> [What the exercise asks]
The output should match, line for line, the records from the line containing "In helix 2, p.Arg42Phe" through the line containing "Two helix 2", with every picture left out.

START Provided data

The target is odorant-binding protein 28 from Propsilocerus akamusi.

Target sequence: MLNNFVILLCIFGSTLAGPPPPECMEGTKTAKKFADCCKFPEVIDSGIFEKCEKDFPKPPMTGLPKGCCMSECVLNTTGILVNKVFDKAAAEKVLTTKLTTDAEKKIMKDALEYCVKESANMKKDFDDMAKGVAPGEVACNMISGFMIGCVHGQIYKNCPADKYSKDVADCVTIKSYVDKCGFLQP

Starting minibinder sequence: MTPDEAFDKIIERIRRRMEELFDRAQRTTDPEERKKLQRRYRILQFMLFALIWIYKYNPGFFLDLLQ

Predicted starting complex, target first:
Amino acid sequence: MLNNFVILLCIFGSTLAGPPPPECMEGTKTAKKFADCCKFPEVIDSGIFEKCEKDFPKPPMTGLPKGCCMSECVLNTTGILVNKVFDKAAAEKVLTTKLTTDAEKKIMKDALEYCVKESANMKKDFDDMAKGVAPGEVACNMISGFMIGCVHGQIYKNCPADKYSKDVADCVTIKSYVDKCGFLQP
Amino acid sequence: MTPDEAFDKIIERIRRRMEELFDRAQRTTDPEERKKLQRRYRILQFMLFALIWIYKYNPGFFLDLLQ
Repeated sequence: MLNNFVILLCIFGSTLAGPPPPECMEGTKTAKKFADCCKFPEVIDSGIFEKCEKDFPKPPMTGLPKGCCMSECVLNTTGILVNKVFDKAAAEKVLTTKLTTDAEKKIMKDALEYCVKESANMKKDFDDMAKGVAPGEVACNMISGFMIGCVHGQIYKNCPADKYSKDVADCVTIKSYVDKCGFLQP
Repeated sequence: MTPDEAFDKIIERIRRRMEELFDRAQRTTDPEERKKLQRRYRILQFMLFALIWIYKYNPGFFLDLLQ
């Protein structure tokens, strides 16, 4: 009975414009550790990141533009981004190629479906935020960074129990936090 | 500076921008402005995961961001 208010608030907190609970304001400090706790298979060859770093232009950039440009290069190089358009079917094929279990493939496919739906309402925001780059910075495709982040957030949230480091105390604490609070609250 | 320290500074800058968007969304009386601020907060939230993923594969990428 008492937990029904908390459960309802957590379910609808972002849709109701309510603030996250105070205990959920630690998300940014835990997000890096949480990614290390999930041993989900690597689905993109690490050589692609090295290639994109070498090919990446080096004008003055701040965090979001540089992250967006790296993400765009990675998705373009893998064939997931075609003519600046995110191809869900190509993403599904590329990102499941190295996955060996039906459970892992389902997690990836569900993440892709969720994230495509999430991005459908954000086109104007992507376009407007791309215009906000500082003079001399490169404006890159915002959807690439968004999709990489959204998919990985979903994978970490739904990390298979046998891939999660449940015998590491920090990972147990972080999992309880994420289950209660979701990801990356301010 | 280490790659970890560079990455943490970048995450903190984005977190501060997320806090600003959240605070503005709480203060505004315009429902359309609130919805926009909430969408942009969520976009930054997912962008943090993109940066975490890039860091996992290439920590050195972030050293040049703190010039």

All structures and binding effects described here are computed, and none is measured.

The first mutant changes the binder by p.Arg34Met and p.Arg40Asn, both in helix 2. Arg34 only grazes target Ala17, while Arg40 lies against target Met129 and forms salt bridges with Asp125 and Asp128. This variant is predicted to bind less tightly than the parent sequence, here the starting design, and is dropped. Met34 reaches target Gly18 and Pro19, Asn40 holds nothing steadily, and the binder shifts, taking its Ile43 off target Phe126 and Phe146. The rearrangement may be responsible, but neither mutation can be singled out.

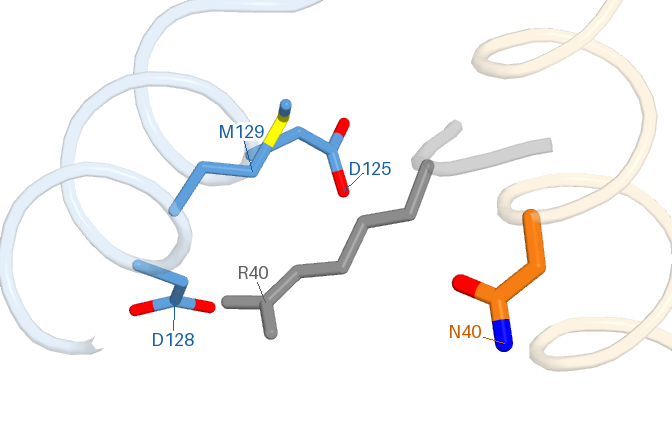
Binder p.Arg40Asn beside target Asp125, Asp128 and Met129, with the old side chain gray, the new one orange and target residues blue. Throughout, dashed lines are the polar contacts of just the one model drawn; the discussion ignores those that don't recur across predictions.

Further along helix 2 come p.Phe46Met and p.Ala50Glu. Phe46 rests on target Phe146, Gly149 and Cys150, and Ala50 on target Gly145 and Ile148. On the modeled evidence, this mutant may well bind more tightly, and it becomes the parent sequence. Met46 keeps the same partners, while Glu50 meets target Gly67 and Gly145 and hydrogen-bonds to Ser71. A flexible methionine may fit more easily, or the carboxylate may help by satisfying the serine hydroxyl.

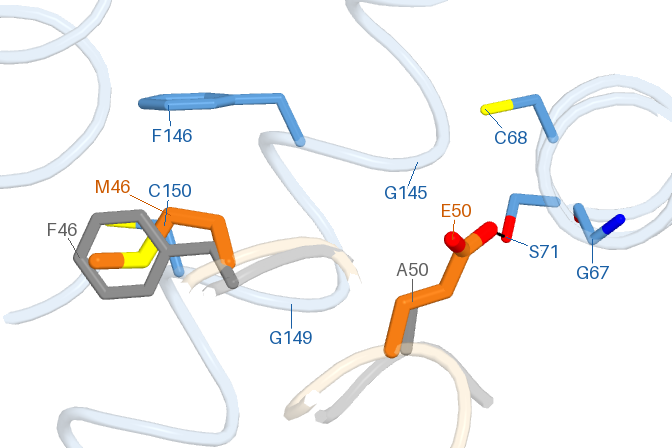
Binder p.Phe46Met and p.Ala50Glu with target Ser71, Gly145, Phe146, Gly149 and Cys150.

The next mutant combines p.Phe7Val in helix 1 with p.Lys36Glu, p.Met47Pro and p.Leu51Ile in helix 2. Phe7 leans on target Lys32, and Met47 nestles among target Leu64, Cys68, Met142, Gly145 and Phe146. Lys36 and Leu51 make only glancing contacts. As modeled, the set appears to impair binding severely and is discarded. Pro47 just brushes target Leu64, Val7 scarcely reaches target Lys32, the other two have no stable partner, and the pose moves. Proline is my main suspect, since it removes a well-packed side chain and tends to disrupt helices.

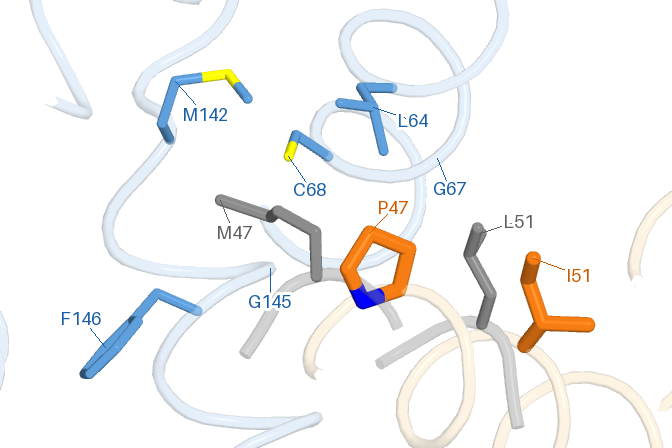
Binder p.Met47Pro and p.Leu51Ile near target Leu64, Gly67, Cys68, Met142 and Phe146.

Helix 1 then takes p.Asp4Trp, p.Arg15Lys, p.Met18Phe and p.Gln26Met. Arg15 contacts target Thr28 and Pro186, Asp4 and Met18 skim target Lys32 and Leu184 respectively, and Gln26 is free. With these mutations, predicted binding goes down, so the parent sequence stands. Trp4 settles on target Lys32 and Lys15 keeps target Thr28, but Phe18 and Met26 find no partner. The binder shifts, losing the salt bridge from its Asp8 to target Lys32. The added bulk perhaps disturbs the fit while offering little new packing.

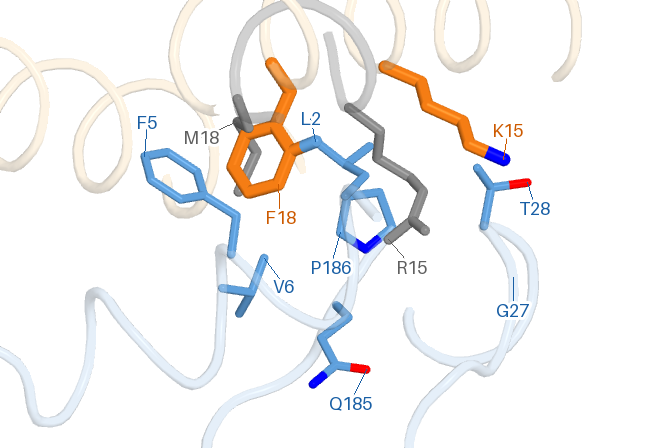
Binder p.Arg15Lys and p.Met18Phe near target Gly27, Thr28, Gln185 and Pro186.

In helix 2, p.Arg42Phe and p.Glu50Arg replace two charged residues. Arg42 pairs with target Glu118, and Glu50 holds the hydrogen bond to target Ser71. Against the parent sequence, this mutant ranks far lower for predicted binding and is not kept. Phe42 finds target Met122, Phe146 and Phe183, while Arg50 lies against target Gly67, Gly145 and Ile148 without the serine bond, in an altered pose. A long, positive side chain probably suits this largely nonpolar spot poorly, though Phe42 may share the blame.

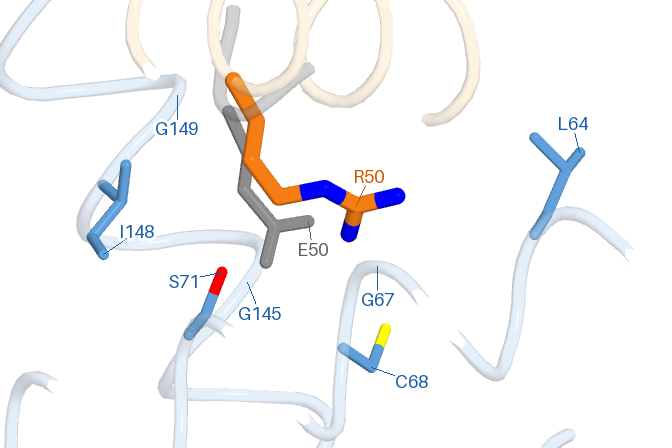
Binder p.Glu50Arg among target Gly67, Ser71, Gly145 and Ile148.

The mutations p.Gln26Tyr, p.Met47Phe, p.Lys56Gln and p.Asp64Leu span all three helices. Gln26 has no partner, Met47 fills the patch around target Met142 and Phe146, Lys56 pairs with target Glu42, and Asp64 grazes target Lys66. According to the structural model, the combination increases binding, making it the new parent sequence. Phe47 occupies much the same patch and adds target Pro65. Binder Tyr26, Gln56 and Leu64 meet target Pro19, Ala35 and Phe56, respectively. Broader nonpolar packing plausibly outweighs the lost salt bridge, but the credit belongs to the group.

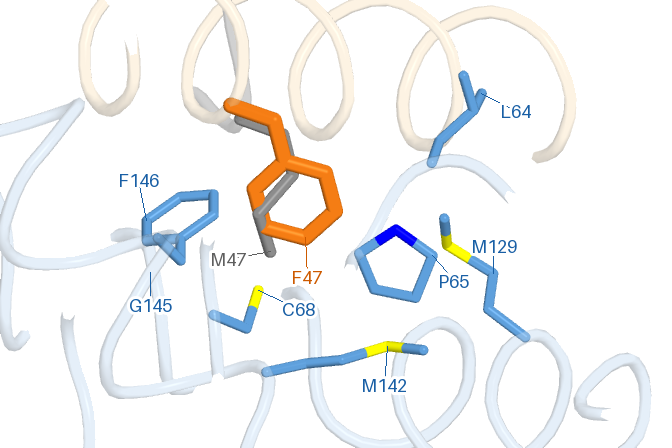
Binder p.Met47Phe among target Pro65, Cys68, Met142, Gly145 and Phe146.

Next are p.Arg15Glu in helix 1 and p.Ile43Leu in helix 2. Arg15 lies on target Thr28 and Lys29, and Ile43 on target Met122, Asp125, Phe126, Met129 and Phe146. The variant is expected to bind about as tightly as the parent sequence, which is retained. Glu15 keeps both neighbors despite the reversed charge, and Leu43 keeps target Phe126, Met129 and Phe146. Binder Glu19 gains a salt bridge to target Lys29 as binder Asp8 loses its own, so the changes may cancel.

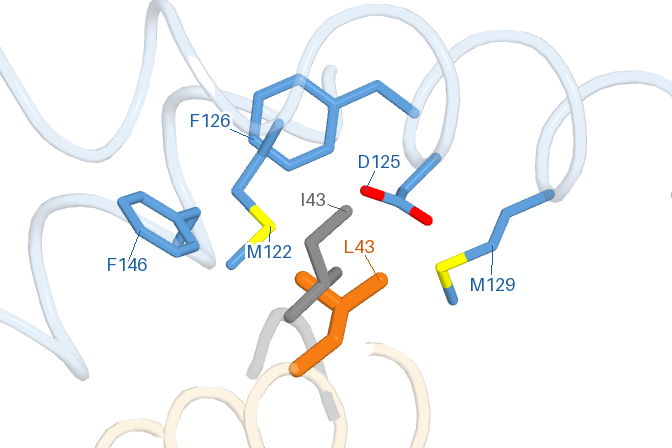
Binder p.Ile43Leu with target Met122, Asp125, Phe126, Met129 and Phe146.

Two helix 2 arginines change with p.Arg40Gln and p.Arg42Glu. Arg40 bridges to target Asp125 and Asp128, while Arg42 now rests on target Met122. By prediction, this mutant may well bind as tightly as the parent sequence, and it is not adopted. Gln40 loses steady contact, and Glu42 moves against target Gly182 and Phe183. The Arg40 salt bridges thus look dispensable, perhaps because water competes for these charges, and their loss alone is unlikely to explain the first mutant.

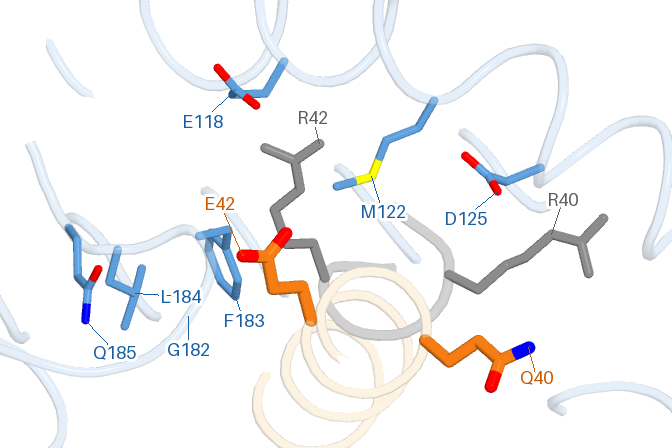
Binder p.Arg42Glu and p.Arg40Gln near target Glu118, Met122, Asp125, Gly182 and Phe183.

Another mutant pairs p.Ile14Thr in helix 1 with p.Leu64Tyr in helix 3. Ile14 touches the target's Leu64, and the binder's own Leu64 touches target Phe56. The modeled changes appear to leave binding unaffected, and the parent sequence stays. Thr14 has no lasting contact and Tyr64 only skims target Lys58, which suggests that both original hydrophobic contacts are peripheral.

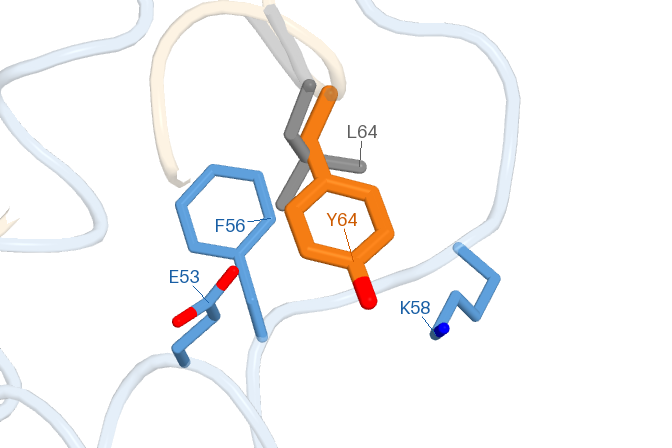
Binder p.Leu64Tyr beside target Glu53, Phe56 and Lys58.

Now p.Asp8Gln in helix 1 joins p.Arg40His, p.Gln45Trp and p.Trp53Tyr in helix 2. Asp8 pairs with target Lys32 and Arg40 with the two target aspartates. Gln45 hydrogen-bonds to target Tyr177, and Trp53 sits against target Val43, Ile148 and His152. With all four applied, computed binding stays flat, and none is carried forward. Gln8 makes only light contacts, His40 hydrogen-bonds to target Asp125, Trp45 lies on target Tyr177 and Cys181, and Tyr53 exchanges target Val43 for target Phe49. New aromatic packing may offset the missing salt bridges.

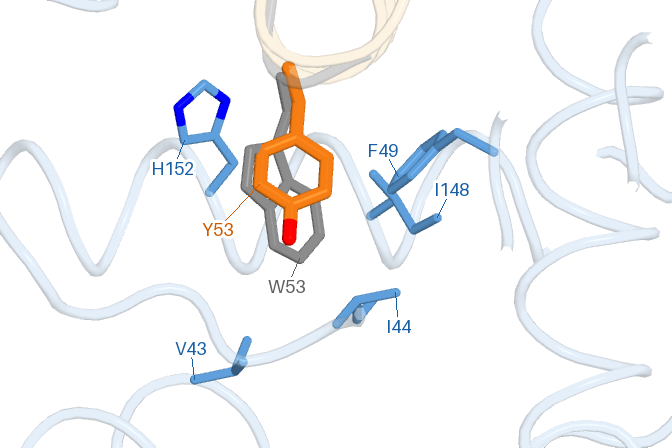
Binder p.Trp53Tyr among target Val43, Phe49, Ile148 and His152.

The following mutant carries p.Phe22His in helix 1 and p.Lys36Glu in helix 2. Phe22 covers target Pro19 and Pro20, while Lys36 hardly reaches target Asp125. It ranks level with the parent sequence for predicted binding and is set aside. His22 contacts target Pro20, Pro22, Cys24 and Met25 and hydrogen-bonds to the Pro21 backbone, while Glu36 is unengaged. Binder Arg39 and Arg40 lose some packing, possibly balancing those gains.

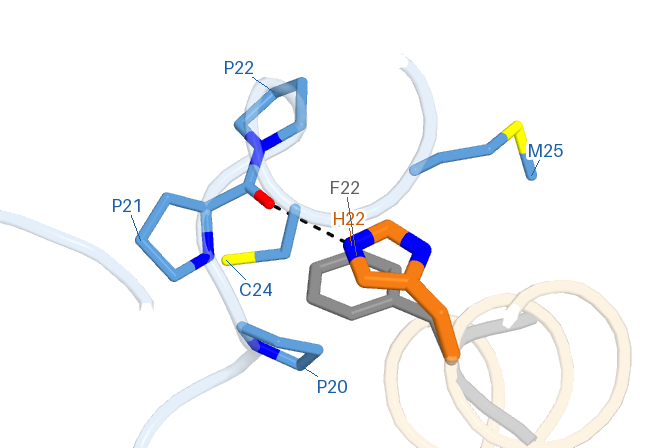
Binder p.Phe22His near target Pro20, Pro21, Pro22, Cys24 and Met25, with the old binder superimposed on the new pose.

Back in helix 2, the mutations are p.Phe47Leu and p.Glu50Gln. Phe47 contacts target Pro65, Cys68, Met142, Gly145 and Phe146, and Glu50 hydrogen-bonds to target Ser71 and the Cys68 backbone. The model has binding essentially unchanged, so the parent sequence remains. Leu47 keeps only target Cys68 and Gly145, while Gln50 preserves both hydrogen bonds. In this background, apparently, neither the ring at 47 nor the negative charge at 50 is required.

END Provided data

> [Answer space]
In helix 2, p.Arg42Phe and p.Glu50Arg replace two charged residues. Arg42 pairs with target Glu118, and Glu50 holds the hydrogen bond to target Ser71. Against the parent sequence, this mutant ranks far lower for predicted binding and is not kept. Phe42 finds target Met122, Phe146 and Phe183, while Arg50 lies against target Gly67, Gly145 and Ile148 without the serine bond, in an altered pose. A long, positive side chain probably suits this largely nonpolar spot poorly, though Phe42 may share the blame.

Binder p.Glu50Arg among target Gly67, Ser71, Gly145 and Ile148.

The mutations p.Gln26Tyr, p.Met47Phe, p.Lys56Gln and p.Asp64Leu span all three helices. Gln26 has no partner, Met47 fills the patch around target Met142 and Phe146, Lys56 pairs with target Glu42, and Asp64 grazes target Lys66. According to the structural model, the combination increases binding, making it the new parent sequence. Phe47 occupies much the same patch and adds target Pro65. Binder Tyr26, Gln56 and Leu64 meet target Pro19, Ala35 and Phe56, respectively. Broader nonpolar packing plausibly outweighs the lost salt bridge, but the credit belongs to the group.

Binder p.Met47Phe among target Pro65, Cys68, Met142, Gly145 and Phe146.

Next are p.Arg15Glu in helix 1 and p.Ile43Leu in helix 2. Arg15 lies on target Thr28 and Lys29, and Ile43 on target Met122, Asp125, Phe126, Met129 and Phe146. The variant is expected to bind about as tightly as the parent sequence, which is retained. Glu15 keeps both neighbors despite the reversed charge, and Leu43 keeps target Phe126, Met129 and Phe146. Binder Glu19 gains a salt bridge to target Lys29 as binder Asp8 loses its own, so the changes may cancel.

Binder p.Ile43Leu with target Met122, Asp125, Phe126, Met129 and Phe146.

Two helix 2 arginines change with p.Arg40Gln and p.Arg42Glu. Arg40 bridges to target Asp125 and Asp128, while Arg42 now rests on target Met122. By prediction, this mutant may well bind as tightly as the parent sequence, and it is not adopted. Gln40 loses steady contact, and Glu42 moves against target Gly182 and Phe183. The Arg40 salt bridges thus look dispensable, perhaps because water competes for these charges, and their loss alone is unlikely to explain the first mutant.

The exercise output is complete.